Result: grid[0][0] = 2 unique paths

class Solution:
    def uniquePathsWithObstacles(self, grid: List[List[int]]) -> int:
        M, N = len(grid), len(grid[0])
        if grid[0][0] == 1 or grid[M - 1][N - 1] == 1:
            return 0

        grid[M - 1][N - 1] = 1

        for r in range(M - 1, -1, -1):
            for c in range(N - 1, -1, -1):
                if r == M - 1 and c == N - 1:
                    continue

                if grid[r][c] == 1:
                    grid[r][c] = 0
                else:
                    down = grid[r + 1][c] if r + 1 < M else 0
                    right = grid[r][c + 1] if c + 1 < N else 0
                    grid[r][c] = down + right

        return grid[0][0]

Time & Space Complexity

  • Time complexity: O(mn)O(m * n)
  • Space complexity: O(1)O(1) extra space.

Where mm is the number of rows and nn is the number of columns.

Common Pitfalls

Not Checking Start or End for Obstacles

If either the starting cell grid[0][0] or the destination cell grid[M-1][N-1] contains an obstacle, there are zero paths.

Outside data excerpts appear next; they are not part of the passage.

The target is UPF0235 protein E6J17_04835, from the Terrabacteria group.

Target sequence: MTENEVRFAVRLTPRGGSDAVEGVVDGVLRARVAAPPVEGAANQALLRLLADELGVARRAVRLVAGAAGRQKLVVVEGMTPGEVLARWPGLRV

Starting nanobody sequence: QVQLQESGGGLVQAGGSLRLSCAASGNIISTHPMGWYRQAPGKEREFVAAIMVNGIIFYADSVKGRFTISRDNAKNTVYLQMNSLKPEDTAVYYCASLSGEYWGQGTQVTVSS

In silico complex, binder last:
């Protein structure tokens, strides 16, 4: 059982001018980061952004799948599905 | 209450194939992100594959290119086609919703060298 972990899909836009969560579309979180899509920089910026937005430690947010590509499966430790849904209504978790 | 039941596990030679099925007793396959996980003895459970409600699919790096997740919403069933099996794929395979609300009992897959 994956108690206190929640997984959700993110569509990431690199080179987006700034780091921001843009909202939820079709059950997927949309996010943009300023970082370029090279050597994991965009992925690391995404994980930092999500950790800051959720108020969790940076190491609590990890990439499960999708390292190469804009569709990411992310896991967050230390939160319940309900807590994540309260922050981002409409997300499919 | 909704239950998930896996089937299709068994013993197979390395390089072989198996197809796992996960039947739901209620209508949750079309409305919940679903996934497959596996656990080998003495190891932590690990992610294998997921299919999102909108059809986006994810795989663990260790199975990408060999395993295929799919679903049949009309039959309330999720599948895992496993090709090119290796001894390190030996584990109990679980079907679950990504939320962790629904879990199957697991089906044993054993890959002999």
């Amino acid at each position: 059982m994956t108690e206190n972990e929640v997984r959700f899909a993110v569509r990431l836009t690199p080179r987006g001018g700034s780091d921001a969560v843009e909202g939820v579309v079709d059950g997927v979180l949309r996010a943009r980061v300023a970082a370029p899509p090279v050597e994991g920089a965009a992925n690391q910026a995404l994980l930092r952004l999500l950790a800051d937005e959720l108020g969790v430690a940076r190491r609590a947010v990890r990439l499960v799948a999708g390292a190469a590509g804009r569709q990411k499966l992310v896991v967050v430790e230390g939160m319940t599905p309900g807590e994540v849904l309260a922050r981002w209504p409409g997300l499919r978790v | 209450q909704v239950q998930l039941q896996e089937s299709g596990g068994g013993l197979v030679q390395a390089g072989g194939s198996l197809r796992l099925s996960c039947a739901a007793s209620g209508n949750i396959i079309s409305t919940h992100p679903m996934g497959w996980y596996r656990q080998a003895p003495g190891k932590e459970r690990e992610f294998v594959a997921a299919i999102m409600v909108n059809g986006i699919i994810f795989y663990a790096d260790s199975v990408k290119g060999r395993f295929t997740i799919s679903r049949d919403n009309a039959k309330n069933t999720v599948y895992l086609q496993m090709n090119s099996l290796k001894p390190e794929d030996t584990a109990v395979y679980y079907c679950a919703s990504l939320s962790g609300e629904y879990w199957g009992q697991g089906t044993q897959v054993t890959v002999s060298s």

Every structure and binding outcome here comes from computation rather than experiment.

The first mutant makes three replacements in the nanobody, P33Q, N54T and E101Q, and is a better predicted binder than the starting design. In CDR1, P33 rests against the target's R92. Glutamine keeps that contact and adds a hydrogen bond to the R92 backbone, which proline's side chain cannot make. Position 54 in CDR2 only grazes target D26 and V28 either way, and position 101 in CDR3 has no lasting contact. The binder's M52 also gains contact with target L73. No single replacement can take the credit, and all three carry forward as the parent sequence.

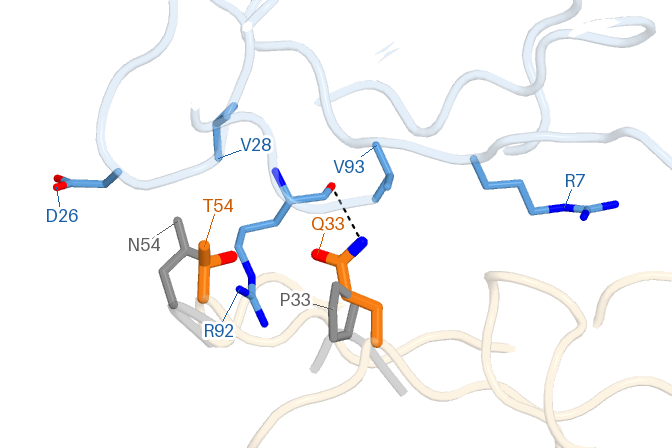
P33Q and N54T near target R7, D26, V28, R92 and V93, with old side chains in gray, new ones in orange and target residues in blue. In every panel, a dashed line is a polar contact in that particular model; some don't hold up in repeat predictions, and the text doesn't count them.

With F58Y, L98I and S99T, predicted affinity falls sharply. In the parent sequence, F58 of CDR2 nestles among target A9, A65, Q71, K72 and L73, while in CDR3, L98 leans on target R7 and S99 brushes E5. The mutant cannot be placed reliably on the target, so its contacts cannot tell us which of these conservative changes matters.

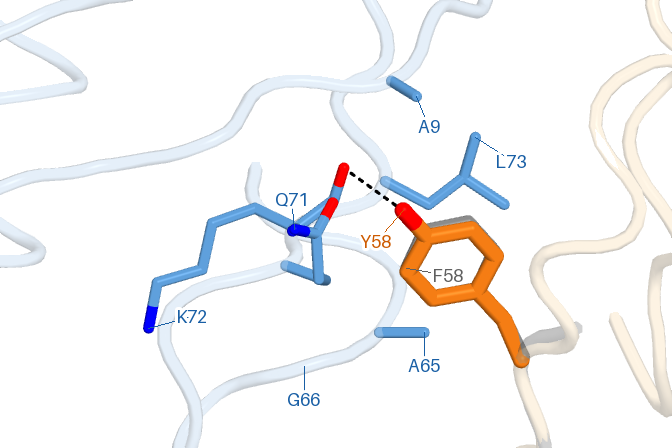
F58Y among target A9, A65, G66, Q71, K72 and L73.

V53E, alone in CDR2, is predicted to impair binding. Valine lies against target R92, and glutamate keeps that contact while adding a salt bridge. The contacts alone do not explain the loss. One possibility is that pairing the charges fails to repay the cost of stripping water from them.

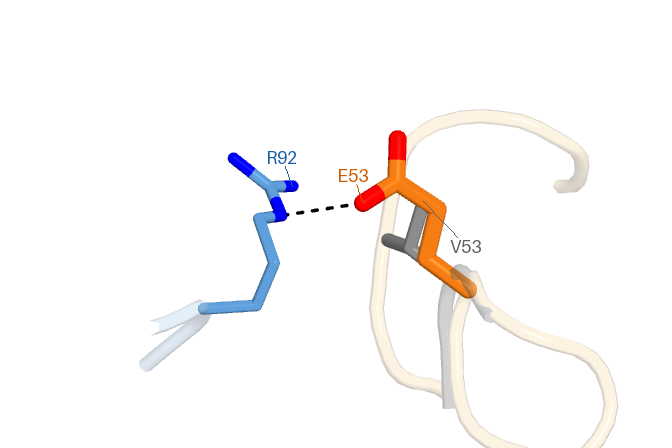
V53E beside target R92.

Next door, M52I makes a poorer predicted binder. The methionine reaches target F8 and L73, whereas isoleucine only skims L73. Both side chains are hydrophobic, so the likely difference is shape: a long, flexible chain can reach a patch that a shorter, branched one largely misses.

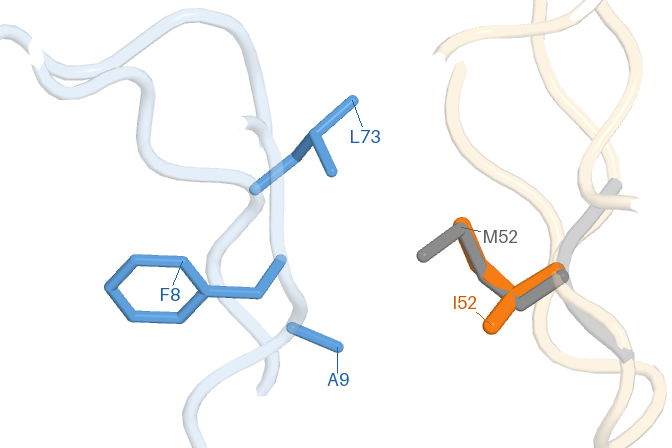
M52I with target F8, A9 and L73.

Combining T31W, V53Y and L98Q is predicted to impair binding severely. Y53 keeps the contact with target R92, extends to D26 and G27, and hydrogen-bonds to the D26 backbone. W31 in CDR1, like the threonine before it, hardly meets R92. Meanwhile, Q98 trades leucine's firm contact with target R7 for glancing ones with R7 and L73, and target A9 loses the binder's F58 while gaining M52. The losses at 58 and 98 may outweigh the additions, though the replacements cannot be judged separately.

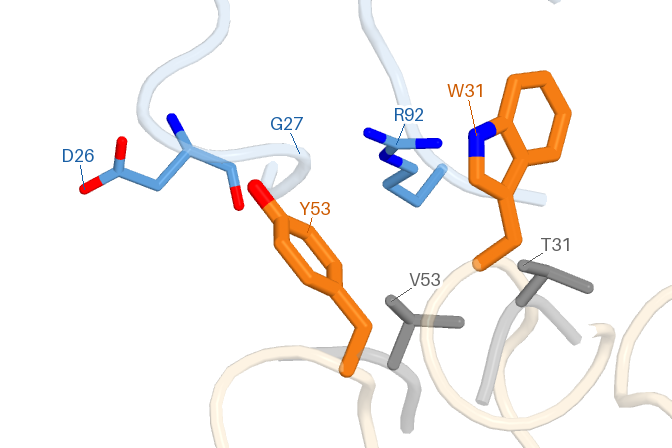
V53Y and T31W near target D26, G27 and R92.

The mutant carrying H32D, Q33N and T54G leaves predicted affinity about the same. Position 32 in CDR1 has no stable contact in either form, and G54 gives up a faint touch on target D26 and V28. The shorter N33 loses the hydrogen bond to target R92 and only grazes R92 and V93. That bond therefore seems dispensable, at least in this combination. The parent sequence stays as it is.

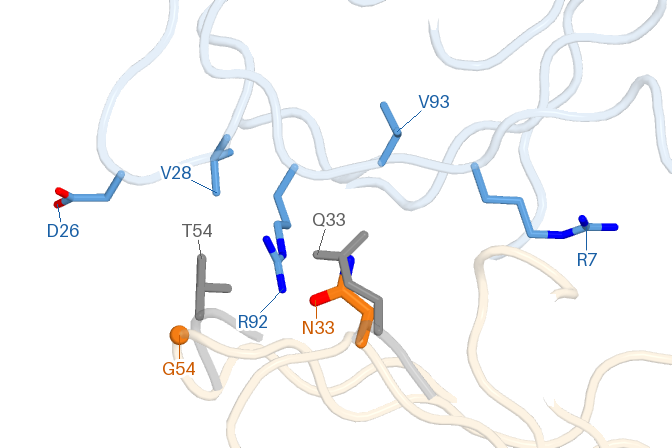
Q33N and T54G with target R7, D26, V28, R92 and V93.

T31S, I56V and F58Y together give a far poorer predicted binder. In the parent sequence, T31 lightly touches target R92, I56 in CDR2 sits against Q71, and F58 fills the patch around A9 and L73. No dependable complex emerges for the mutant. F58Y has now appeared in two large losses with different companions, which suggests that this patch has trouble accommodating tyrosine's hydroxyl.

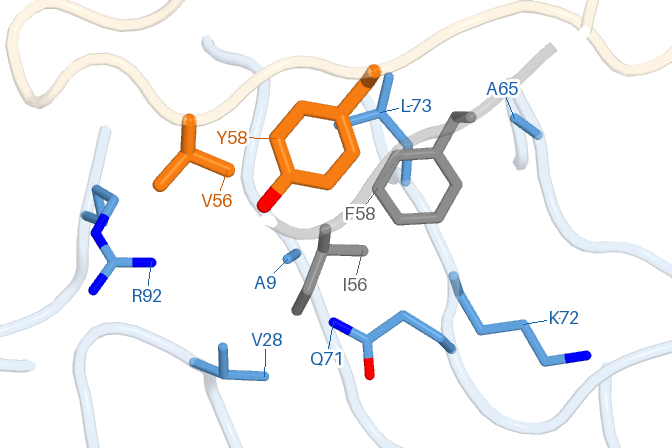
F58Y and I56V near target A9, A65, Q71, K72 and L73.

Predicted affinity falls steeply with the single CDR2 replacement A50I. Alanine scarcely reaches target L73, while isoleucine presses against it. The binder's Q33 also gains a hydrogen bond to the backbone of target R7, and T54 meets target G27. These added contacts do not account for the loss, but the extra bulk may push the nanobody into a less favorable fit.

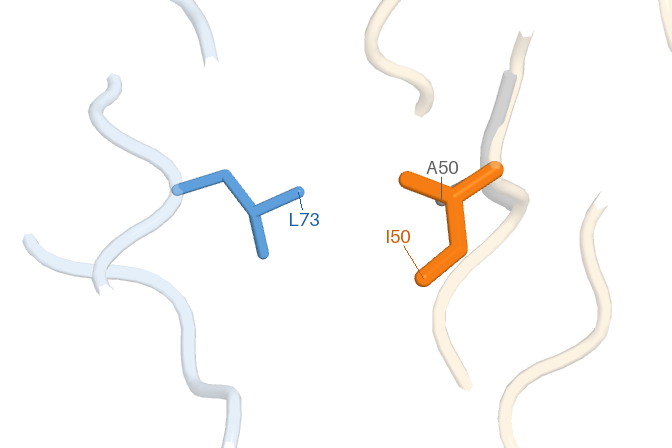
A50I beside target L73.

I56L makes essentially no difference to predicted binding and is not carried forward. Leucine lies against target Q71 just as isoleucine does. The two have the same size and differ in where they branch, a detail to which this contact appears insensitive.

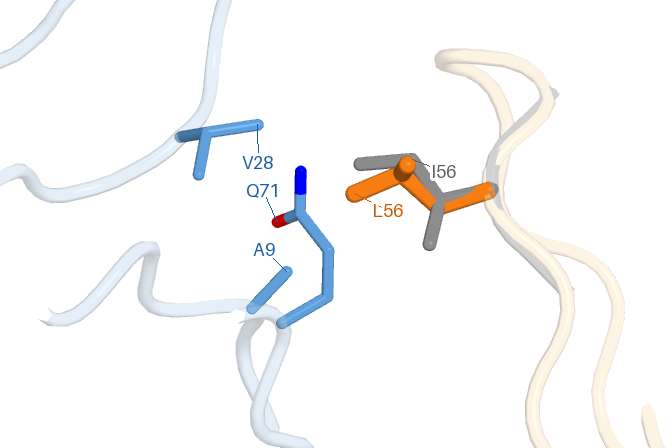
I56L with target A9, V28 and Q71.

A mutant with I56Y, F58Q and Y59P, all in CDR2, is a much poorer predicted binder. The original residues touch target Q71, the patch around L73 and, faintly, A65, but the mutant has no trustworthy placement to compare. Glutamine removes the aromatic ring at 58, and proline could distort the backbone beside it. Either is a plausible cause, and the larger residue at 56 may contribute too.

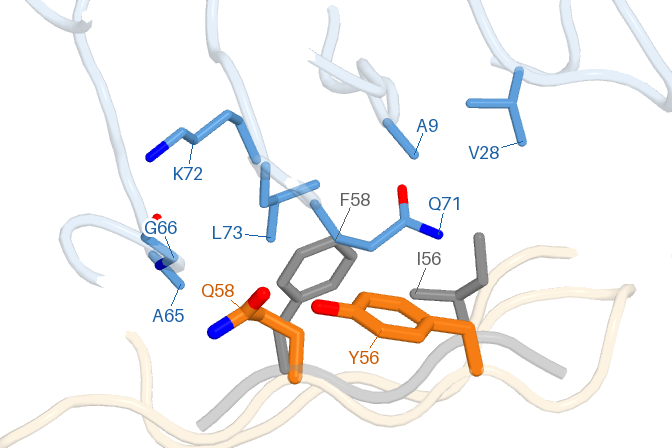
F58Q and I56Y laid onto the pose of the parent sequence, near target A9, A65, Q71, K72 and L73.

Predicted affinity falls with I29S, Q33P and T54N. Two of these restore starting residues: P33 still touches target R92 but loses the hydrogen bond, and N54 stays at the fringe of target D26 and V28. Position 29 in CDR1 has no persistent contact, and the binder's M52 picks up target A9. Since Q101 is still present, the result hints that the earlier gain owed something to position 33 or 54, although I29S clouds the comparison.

Forgetting this check leads to incorrect results.

Incorrect Base Case Initialization

When filling the first row or first column, all cells after an obstacle should have zero paths. A common mistake is initializing the entire edge with 1s without considering that obstacles block all subsequent cells.

# Wrong: doesn't account for obstacles blocking the path
for c in range(N):
    dp[0][c] = 1
# Correct: stop when hitting an obstacle
for c in range(N):
    if grid[0][c] == 1:
        break
    dp[0][c] = 1

Confusing Obstacle Value with Path Count

In the in-place approach, obstacles are marked as 1 in the input but need to become 0 in the DP array. Confusing these values causes obstacles to be counted as having one path.

Off-by-One Errors in Grid Iteration

When iterating bottom-up or right-to-left, ensure loop bounds are correct. Starting at M-1 and going to 0 requires range(M-1, -1, -1) in Python, not range(M-1, 0, -1) which skips the first row.